## EXERCISE OBJECTIVE
Starting at the line with "Round 1 changes", retype each line exactly up to and including the final line of the records below.

Segment Start: DATASET EXCERPTS

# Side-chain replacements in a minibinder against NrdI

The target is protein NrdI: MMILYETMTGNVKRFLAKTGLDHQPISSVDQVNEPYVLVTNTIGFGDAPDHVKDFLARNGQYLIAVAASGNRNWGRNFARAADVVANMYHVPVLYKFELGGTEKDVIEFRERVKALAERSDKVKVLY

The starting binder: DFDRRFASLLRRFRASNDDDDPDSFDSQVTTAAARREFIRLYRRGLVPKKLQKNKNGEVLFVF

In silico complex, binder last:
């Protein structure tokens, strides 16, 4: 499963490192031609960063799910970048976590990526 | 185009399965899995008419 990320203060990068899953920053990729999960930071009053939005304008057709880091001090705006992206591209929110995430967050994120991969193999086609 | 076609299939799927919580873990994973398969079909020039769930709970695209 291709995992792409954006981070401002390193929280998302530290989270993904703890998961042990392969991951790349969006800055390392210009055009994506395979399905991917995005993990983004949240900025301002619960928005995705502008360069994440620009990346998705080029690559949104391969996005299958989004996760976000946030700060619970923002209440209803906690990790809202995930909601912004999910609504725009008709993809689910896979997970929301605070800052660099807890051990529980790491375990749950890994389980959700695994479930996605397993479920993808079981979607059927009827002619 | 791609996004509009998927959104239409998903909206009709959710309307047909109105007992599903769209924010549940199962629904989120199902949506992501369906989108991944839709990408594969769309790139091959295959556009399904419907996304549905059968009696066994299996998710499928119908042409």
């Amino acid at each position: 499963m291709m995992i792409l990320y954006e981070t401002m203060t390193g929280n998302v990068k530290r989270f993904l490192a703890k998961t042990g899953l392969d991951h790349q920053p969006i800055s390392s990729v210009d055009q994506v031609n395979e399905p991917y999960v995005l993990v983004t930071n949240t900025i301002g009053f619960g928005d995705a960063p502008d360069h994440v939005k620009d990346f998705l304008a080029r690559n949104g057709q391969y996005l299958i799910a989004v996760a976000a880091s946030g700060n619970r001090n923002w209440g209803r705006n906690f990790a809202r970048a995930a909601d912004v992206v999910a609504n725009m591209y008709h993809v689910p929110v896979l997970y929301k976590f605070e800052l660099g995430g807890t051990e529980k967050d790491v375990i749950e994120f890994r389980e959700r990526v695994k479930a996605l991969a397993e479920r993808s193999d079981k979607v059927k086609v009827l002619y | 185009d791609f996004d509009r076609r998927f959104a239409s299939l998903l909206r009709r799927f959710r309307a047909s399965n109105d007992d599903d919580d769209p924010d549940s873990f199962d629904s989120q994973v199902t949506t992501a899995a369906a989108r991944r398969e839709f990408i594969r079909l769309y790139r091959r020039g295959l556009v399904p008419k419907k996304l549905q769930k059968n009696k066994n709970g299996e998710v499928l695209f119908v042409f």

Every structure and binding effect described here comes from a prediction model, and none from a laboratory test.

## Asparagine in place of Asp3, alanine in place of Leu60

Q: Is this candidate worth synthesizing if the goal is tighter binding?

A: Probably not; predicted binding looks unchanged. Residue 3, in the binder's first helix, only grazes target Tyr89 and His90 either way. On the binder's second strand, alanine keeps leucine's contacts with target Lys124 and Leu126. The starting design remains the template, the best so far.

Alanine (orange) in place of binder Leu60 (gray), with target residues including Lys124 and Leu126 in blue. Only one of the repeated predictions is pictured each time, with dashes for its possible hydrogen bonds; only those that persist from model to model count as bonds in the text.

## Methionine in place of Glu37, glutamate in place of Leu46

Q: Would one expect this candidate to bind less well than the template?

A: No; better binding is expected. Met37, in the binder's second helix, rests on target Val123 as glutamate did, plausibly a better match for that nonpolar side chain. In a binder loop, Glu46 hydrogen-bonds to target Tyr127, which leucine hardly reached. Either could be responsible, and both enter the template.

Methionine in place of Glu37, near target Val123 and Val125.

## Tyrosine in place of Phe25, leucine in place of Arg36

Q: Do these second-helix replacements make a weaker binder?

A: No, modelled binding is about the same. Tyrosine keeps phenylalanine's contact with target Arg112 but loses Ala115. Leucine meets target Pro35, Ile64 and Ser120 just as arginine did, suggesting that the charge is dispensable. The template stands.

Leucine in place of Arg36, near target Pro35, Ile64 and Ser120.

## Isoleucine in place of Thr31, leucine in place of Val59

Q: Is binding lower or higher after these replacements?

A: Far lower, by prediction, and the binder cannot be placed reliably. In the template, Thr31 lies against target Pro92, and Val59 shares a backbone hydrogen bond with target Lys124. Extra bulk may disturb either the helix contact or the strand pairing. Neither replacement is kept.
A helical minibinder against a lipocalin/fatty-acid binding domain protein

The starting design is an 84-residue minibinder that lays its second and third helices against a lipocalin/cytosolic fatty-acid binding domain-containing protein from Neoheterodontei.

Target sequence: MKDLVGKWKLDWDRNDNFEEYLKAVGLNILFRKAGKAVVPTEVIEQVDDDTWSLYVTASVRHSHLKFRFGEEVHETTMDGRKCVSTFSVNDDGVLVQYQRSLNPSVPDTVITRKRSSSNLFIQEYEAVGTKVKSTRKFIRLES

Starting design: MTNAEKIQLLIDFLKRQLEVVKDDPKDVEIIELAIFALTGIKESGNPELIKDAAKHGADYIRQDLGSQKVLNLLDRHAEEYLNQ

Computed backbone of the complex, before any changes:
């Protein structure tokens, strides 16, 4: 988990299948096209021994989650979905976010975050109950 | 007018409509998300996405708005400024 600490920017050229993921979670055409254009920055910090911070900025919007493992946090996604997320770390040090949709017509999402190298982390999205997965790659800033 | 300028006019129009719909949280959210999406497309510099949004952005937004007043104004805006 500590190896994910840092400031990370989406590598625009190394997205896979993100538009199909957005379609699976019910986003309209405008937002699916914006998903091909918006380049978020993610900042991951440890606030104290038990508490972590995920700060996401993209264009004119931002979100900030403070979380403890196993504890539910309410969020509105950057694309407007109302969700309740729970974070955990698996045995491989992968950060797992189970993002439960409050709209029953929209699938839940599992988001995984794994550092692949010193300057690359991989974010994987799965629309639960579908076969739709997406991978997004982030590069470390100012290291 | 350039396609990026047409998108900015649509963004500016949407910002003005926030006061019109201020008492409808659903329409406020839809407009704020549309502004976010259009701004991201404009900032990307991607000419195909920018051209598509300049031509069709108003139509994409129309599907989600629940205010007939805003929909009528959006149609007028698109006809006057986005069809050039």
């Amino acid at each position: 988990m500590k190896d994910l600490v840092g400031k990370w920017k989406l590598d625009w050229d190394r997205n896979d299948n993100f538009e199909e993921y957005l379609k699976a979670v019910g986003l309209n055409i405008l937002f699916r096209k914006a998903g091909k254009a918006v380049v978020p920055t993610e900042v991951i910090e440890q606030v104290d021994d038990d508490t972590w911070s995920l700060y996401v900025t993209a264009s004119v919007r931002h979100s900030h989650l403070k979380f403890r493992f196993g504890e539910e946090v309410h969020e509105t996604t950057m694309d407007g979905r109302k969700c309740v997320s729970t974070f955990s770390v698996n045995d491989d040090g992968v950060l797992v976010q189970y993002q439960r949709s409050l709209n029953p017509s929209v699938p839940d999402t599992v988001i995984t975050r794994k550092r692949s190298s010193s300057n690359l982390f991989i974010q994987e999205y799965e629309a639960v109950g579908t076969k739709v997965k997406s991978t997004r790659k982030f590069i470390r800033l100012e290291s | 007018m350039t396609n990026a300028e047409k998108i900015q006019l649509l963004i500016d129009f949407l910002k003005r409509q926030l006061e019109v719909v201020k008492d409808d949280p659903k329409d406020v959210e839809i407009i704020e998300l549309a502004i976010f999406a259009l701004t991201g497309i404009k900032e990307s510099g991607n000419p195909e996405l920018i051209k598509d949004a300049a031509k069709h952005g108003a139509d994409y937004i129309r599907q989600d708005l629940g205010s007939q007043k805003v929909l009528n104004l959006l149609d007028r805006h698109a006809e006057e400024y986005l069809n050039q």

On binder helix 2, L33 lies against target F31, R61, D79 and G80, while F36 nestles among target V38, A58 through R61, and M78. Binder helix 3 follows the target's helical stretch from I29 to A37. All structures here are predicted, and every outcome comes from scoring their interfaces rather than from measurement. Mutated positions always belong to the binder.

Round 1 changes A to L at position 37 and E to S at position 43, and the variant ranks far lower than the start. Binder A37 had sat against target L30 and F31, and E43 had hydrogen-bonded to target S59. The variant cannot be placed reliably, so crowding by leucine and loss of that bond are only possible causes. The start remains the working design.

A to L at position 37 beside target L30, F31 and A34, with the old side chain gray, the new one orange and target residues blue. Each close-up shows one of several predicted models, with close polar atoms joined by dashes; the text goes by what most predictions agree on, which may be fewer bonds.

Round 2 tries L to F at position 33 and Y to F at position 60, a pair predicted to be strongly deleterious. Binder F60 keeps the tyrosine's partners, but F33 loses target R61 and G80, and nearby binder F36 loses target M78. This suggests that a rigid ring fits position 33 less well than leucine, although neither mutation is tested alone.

Segment End: DATASET EXCERPTS

## ANSWER BELOW
Round 1 changes A to L at position 37 and E to S at position 43, and the variant ranks far lower than the start. Binder A37 had sat against target L30 and F31, and E43 had hydrogen-bonded to target S59. The variant cannot be placed reliably, so crowding by leucine and loss of that bond are only possible causes. The start remains the working design.

A to L at position 37 beside target L30, F31 and A34, with the old side chain gray, the new one orange and target residues blue. Each close-up shows one of several predicted models, with close polar atoms joined by dashes; the text goes by what most predictions agree on, which may be fewer bonds.

Round 2 tries L to F at position 33 and Y to F at position 60, a pair predicted to be strongly deleterious. Binder F60 keeps the tyrosine's partners, but F33 loses target R61 and G80, and nearby binder F36 loses target M78. This suggests that a rigid ring fits position 33 less well than leucine, although neither mutation is tested alone.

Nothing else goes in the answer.